Write out the listing verbatim. No pictures belong in it.

═════ Records supplied ═════

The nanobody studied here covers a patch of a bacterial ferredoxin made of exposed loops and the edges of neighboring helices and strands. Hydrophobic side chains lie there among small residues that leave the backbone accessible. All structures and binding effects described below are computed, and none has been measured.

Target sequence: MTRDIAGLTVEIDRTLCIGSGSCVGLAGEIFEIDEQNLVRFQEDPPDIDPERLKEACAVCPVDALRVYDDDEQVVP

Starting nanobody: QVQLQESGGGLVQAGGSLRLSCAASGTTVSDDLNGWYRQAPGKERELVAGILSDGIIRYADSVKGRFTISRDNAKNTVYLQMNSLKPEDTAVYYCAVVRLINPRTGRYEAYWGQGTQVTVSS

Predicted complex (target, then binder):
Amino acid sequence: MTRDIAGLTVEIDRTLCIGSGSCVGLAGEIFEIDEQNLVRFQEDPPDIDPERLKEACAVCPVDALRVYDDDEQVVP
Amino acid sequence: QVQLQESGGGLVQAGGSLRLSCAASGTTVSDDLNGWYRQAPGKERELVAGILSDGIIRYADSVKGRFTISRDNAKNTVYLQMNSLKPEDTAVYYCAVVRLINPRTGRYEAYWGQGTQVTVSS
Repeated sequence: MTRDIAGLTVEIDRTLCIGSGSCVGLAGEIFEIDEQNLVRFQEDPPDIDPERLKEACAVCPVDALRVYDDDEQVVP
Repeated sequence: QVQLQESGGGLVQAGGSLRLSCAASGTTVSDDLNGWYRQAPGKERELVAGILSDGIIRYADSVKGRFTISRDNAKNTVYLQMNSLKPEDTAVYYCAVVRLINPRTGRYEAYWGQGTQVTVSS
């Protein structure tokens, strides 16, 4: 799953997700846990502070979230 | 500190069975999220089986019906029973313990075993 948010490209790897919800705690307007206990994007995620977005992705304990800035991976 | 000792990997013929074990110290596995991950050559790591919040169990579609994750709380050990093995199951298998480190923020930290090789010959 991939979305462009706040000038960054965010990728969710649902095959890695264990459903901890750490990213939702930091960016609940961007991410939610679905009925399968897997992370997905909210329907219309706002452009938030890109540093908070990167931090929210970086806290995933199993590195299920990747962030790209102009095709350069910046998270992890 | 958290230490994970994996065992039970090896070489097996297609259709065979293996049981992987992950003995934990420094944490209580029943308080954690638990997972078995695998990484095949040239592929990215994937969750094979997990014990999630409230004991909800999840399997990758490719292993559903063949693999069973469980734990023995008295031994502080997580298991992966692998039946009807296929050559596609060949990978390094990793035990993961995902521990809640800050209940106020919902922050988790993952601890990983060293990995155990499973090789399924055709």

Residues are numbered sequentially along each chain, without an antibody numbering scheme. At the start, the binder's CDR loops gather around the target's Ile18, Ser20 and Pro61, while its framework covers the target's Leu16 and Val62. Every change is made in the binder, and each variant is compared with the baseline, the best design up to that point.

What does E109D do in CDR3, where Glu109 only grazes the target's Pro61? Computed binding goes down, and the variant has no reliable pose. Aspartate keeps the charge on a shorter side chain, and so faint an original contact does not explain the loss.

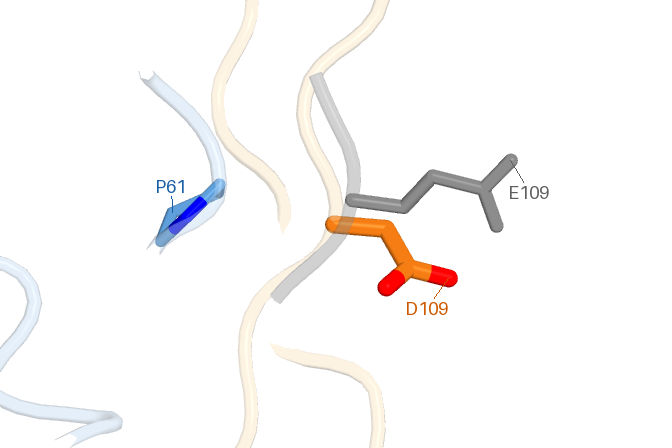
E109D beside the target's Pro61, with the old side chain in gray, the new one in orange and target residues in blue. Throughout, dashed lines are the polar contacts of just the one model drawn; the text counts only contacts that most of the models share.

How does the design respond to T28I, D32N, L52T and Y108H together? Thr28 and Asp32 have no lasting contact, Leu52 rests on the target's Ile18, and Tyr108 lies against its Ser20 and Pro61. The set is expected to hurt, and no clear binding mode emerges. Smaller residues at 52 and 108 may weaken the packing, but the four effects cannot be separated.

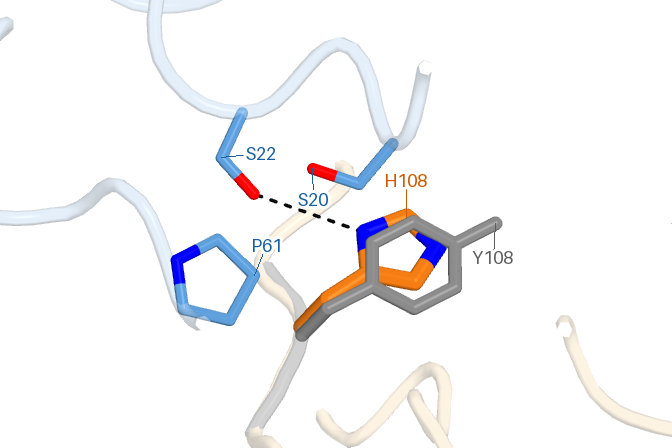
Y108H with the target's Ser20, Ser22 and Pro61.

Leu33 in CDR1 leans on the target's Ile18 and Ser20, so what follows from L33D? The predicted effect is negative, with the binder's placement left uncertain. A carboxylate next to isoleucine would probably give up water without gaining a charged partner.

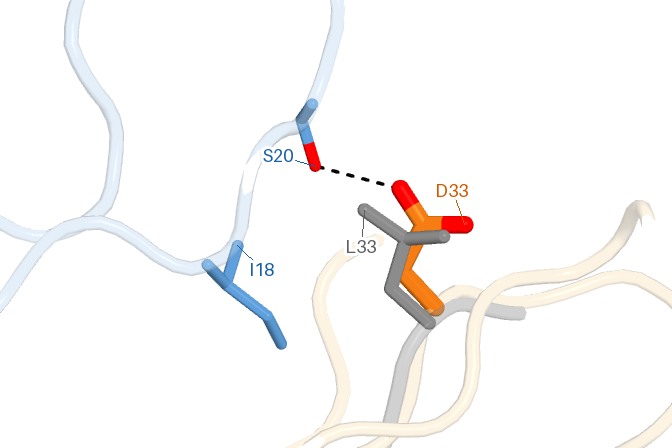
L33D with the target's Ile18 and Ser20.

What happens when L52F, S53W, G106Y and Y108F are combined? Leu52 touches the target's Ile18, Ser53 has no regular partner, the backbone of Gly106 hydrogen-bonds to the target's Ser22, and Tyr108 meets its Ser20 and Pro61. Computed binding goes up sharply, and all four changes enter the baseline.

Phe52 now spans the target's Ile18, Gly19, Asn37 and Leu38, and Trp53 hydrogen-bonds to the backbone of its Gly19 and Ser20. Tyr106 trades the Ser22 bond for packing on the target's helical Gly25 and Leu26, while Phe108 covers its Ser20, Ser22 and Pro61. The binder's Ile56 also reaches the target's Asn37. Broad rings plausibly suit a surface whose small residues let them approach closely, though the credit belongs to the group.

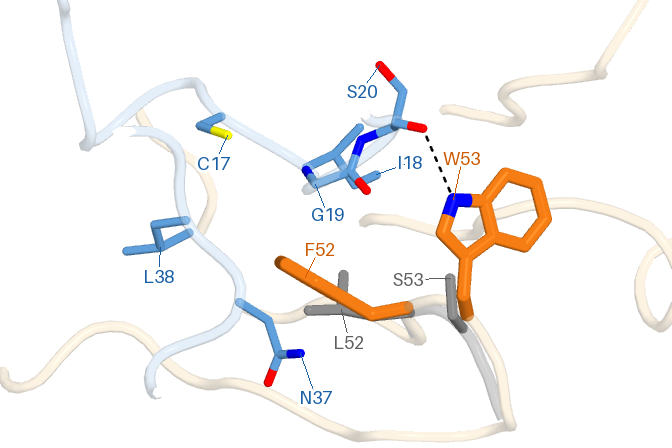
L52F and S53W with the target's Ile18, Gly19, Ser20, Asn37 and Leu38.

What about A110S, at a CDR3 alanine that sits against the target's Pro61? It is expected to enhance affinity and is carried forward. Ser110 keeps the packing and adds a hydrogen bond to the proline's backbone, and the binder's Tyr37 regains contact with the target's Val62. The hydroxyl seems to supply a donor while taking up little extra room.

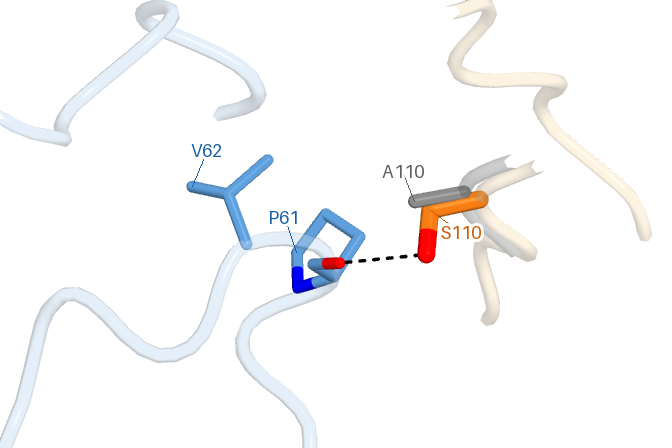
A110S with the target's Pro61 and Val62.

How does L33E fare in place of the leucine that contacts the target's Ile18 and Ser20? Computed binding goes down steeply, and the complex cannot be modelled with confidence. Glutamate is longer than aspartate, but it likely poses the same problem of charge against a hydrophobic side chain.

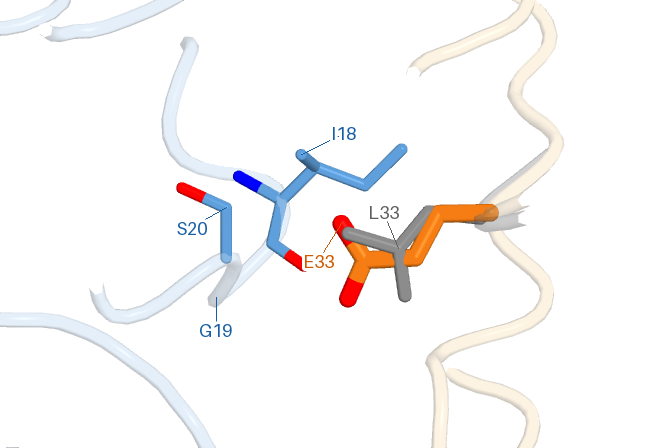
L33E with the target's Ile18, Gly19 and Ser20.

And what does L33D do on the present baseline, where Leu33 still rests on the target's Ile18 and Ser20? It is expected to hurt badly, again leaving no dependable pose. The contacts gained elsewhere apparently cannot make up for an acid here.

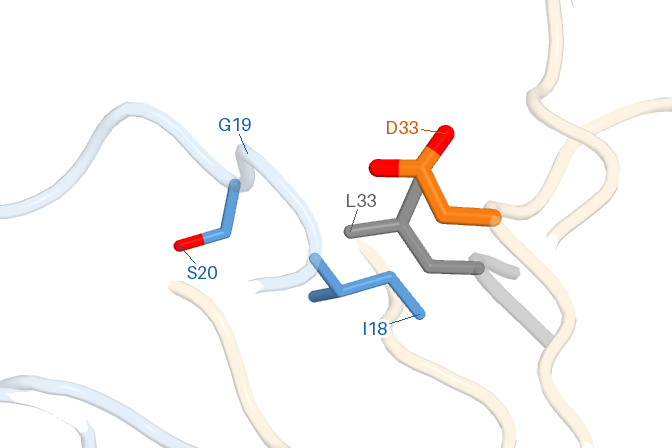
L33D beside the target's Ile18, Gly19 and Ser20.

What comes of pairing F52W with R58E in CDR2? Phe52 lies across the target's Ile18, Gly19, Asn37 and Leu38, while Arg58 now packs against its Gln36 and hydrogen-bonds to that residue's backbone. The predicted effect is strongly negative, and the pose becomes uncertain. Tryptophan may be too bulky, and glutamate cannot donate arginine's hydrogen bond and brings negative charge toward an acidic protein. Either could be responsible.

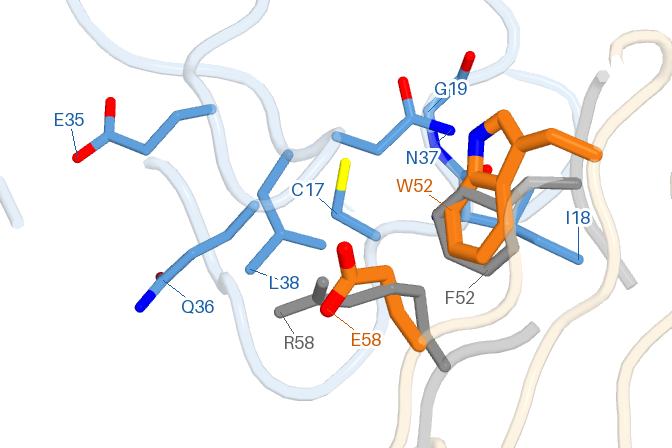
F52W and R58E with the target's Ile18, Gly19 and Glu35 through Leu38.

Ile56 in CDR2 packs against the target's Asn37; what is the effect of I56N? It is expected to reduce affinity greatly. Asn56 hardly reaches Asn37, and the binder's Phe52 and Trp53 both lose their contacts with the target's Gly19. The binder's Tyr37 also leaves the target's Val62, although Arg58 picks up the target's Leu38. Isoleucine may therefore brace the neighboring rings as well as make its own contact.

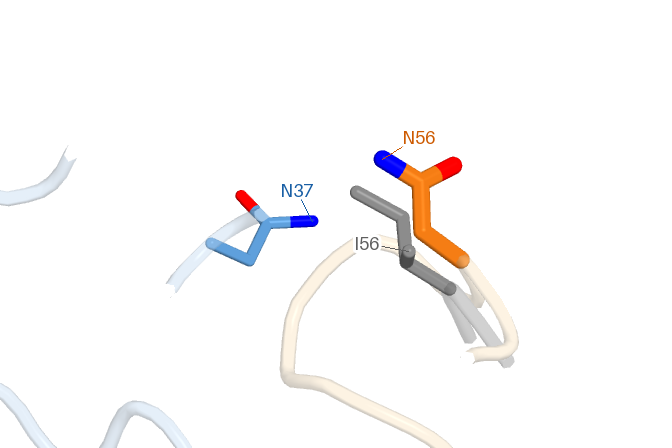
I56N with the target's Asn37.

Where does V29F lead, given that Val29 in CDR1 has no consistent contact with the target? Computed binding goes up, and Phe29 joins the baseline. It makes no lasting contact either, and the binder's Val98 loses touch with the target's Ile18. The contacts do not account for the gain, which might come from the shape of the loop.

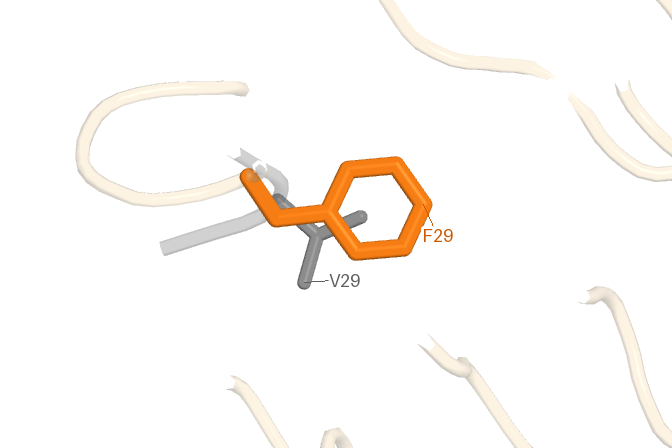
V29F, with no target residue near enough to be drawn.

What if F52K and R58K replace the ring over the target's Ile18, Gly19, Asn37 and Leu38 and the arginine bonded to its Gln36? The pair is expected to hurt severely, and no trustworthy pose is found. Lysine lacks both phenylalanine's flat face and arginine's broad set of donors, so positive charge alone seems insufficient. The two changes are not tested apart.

═════

Task solution:
The nanobody studied here covers a patch of a bacterial ferredoxin made of exposed loops and the edges of neighboring helices and strands. Hydrophobic side chains lie there among small residues that leave the backbone accessible. All structures and binding effects described below are computed, and none has been measured.

Target sequence: MTRDIAGLTVEIDRTLCIGSGSCVGLAGEIFEIDEQNLVRFQEDPPDIDPERLKEACAVCPVDALRVYDDDEQVVP

Starting nanobody: QVQLQESGGGLVQAGGSLRLSCAASGTTVSDDLNGWYRQAPGKERELVAGILSDGIIRYADSVKGRFTISRDNAKNTVYLQMNSLKPEDTAVYYCAVVRLINPRTGRYEAYWGQGTQVTVSS

Predicted complex (target, then binder):
Amino acid sequence: MTRDIAGLTVEIDRTLCIGSGSCVGLAGEIFEIDEQNLVRFQEDPPDIDPERLKEACAVCPVDALRVYDDDEQVVP
Amino acid sequence: QVQLQESGGGLVQAGGSLRLSCAASGTTVSDDLNGWYRQAPGKERELVAGILSDGIIRYADSVKGRFTISRDNAKNTVYLQMNSLKPEDTAVYYCAVVRLINPRTGRYEAYWGQGTQVTVSS
Repeated sequence: MTRDIAGLTVEIDRTLCIGSGSCVGLAGEIFEIDEQNLVRFQEDPPDIDPERLKEACAVCPVDALRVYDDDEQVVP
Repeated sequence: QVQLQESGGGLVQAGGSLRLSCAASGTTVSDDLNGWYRQAPGKERELVAGILSDGIIRYADSVKGRFTISRDNAKNTVYLQMNSLKPEDTAVYYCAVVRLINPRTGRYEAYWGQGTQVTVSS
């Protein structure tokens, strides 16, 4: 799953997700846990502070979230 | 500190069975999220089986019906029973313990075993 948010490209790897919800705690307007206990994007995620977005992705304990800035991976 | 000792990997013929074990110290596995991950050559790591919040169990579609994750709380050990093995199951298998480190923020930290090789010959 991939979305462009706040000038960054965010990728969710649902095959890695264990459903901890750490990213939702930091960016609940961007991410939610679905009925399968897997992370997905909210329907219309706002452009938030890109540093908070990167931090929210970086806290995933199993590195299920990747962030790209102009095709350069910046998270992890 | 958290230490994970994996065992039970090896070489097996297609259709065979293996049981992987992950003995934990420094944490209580029943308080954690638990997972078995695998990484095949040239592929990215994937969750094979997990014990999630409230004991909800999840399997990758490719292993559903063949693999069973469980734990023995008295031994502080997580298991992966692998039946009807296929050559596609060949990978390094990793035990993961995902521990809640800050209940106020919902922050988790993952601890990983060293990995155990499973090789399924055709």

Residues are numbered sequentially along each chain, without an antibody numbering scheme. At the start, the binder's CDR loops gather around the target's Ile18, Ser20 and Pro61, while its framework covers the target's Leu16 and Val62. Every change is made in the binder, and each variant is compared with the baseline, the best design up to that point.

What does E109D do in CDR3, where Glu109 only grazes the target's Pro61? Computed binding goes down, and the variant has no reliable pose. Aspartate keeps the charge on a shorter side chain, and so faint an original contact does not explain the loss.

E109D beside the target's Pro61, with the old side chain in gray, the new one in orange and target residues in blue. Throughout, dashed lines are the polar contacts of just the one model drawn; the text counts only contacts that most of the models share.

How does the design respond to T28I, D32N, L52T and Y108H together? Thr28 and Asp32 have no lasting contact, Leu52 rests on the target's Ile18, and Tyr108 lies against its Ser20 and Pro61. The set is expected to hurt, and no clear binding mode emerges. Smaller residues at 52 and 108 may weaken the packing, but the four effects cannot be separated.

Y108H with the target's Ser20, Ser22 and Pro61.

Leu33 in CDR1 leans on the target's Ile18 and Ser20, so what follows from L33D? The predicted effect is negative, with the binder's placement left uncertain. A carboxylate next to isoleucine would probably give up water without gaining a charged partner.

L33D with the target's Ile18 and Ser20.

What happens when L52F, S53W, G106Y and Y108F are combined? Leu52 touches the target's Ile18, Ser53 has no regular partner, the backbone of Gly106 hydrogen-bonds to the target's Ser22, and Tyr108 meets its Ser20 and Pro61. Computed binding goes up sharply, and all four changes enter the baseline.

Phe52 now spans the target's Ile18, Gly19, Asn37 and Leu38, and Trp53 hydrogen-bonds to the backbone of its Gly19 and Ser20. Tyr106 trades the Ser22 bond for packing on the target's helical Gly25 and Leu26, while Phe108 covers its Ser20, Ser22 and Pro61. The binder's Ile56 also reaches the target's Asn37. Broad rings plausibly suit a surface whose small residues let them approach closely, though the credit belongs to the group.

L52F and S53W with the target's Ile18, Gly19, Ser20, Asn37 and Leu38.

What about A110S, at a CDR3 alanine that sits against the target's Pro61? It is expected to enhance affinity and is carried forward. Ser110 keeps the packing and adds a hydrogen bond to the proline's backbone, and the binder's Tyr37 regains contact with the target's Val62. The hydroxyl seems to supply a donor while taking up little extra room.

A110S with the target's Pro61 and Val62.

How does L33E fare in place of the leucine that contacts the target's Ile18 and Ser20? Computed binding goes down steeply, and the complex cannot be modelled with confidence. Glutamate is longer than aspartate, but it likely poses the same problem of charge against a hydrophobic side chain.

L33E with the target's Ile18, Gly19 and Ser20.

And what does L33D do on the present baseline, where Leu33 still rests on the target's Ile18 and Ser20? It is expected to hurt badly, again leaving no dependable pose. The contacts gained elsewhere apparently cannot make up for an acid here.

L33D beside the target's Ile18, Gly19 and Ser20.

What comes of pairing F52W with R58E in CDR2? Phe52 lies across the target's Ile18, Gly19, Asn37 and Leu38, while Arg58 now packs against its Gln36 and hydrogen-bonds to that residue's backbone. The predicted effect is strongly negative, and the pose becomes uncertain. Tryptophan may be too bulky, and glutamate cannot donate arginine's hydrogen bond and brings negative charge toward an acidic protein. Either could be responsible.

F52W and R58E with the target's Ile18, Gly19 and Glu35 through Leu38.

Ile56 in CDR2 packs against the target's Asn37; what is the effect of I56N? It is expected to reduce affinity greatly. Asn56 hardly reaches Asn37, and the binder's Phe52 and Trp53 both lose their contacts with the target's Gly19. The binder's Tyr37 also leaves the target's Val62, although Arg58 picks up the target's Leu38. Isoleucine may therefore brace the neighboring rings as well as make its own contact.

I56N with the target's Asn37.

Where does V29F lead, given that Val29 in CDR1 has no consistent contact with the target? Computed binding goes up, and Phe29 joins the baseline. It makes no lasting contact either, and the binder's Val98 loses touch with the target's Ile18. The contacts do not account for the gain, which might come from the shape of the loop.

V29F, with no target residue near enough to be drawn.

What if F52K and R58K replace the ring over the target's Ile18, Gly19, Asn37 and Leu38 and the arginine bonded to its Gln36? The pair is expected to hurt severely, and no trustworthy pose is found. Lysine lacks both phenylalanine's flat face and arginine's broad set of donors, so positive charge alone seems insufficient. The two changes are not tested apart.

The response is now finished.